- _ABOUT THIS TASK_
Look through the material beneath and copy each line with the word "residues".

** DATA IN THIS EXERCISE follows **

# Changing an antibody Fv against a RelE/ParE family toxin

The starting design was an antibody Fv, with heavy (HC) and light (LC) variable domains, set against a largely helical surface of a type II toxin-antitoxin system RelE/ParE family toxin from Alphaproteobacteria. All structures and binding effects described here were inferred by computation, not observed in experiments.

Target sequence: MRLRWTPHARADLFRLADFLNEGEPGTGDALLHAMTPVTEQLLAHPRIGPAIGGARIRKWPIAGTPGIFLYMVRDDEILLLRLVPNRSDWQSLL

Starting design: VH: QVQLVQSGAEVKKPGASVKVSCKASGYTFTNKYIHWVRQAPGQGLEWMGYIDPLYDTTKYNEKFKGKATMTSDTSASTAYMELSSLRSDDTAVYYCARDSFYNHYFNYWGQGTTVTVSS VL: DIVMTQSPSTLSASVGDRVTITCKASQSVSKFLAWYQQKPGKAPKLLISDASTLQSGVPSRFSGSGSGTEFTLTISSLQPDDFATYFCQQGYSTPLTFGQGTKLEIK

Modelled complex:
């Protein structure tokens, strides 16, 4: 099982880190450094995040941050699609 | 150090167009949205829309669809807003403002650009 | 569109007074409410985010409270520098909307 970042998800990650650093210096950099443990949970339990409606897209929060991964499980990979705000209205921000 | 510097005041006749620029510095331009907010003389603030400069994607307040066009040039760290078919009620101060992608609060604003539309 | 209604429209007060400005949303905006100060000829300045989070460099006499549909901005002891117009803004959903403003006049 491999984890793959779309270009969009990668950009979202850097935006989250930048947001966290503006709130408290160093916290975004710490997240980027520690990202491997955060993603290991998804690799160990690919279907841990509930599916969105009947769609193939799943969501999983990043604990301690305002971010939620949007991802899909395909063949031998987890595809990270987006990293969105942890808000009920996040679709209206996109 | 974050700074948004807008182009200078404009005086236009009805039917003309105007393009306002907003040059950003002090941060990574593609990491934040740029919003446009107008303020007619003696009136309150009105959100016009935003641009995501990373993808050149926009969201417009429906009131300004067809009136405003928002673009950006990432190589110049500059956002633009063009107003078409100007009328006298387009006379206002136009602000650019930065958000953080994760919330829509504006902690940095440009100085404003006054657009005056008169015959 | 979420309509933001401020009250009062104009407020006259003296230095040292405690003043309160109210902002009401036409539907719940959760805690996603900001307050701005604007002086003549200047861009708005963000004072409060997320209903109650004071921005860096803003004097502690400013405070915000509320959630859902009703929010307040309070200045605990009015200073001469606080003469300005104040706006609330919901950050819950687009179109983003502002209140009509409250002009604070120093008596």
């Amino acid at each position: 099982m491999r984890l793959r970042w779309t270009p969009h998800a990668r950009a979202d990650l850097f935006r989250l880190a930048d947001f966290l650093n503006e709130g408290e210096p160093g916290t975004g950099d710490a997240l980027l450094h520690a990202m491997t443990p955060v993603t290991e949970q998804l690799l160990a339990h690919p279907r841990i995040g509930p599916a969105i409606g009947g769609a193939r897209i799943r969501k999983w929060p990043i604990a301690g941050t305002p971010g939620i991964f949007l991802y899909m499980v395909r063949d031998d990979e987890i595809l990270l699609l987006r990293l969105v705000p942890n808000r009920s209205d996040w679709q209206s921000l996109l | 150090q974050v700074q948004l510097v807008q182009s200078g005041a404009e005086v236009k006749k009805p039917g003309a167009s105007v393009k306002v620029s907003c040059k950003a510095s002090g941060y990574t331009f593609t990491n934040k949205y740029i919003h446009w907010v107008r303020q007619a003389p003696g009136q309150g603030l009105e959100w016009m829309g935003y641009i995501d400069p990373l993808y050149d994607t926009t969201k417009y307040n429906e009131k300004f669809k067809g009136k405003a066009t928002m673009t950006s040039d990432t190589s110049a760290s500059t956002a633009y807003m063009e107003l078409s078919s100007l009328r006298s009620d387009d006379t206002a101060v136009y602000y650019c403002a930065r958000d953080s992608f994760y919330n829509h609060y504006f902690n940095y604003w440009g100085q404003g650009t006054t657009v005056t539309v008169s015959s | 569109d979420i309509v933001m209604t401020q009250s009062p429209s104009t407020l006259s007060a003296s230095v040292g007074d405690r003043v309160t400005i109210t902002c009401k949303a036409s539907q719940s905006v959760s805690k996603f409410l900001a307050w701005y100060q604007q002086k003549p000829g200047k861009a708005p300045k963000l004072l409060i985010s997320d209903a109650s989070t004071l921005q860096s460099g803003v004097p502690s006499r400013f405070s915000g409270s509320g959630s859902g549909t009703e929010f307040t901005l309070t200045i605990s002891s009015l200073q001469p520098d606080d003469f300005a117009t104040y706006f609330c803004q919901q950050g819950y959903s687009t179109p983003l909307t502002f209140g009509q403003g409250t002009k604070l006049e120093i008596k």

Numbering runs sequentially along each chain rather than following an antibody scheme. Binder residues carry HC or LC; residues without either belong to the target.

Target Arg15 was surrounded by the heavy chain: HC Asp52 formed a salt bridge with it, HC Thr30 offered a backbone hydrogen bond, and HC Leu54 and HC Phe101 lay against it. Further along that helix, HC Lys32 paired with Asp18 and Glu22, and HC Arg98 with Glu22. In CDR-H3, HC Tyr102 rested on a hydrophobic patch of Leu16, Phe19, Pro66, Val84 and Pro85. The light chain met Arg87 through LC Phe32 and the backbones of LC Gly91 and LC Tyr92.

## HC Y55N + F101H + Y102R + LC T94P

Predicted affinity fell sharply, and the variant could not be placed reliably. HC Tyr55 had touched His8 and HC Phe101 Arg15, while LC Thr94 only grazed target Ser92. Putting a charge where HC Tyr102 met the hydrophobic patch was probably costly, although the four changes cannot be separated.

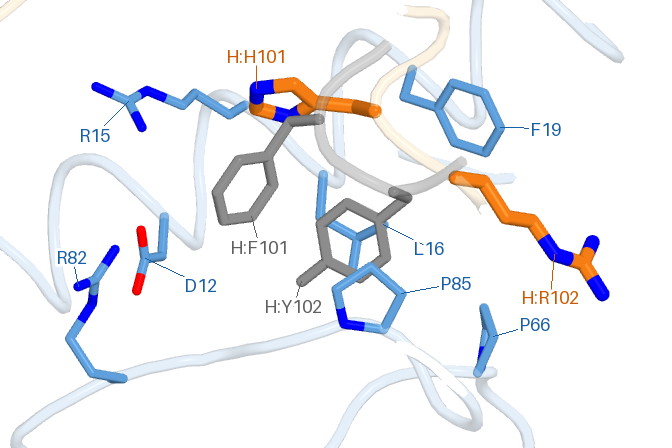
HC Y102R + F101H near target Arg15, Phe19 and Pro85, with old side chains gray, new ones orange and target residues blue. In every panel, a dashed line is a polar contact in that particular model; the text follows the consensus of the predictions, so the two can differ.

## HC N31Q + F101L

** End of DATA IN THIS EXERCISE **

- _TASK SOLUTION_
Numbering runs sequentially along each chain rather than following an antibody scheme. Binder residues carry HC or LC; residues without either belong to the target.
HC Y102R + F101H near target Arg15, Phe19 and Pro85, with old side chains gray, new ones orange and target residues blue. In every panel, a dashed line is a polar contact in that particular model; the text follows the consensus of the predictions, so the two can differ.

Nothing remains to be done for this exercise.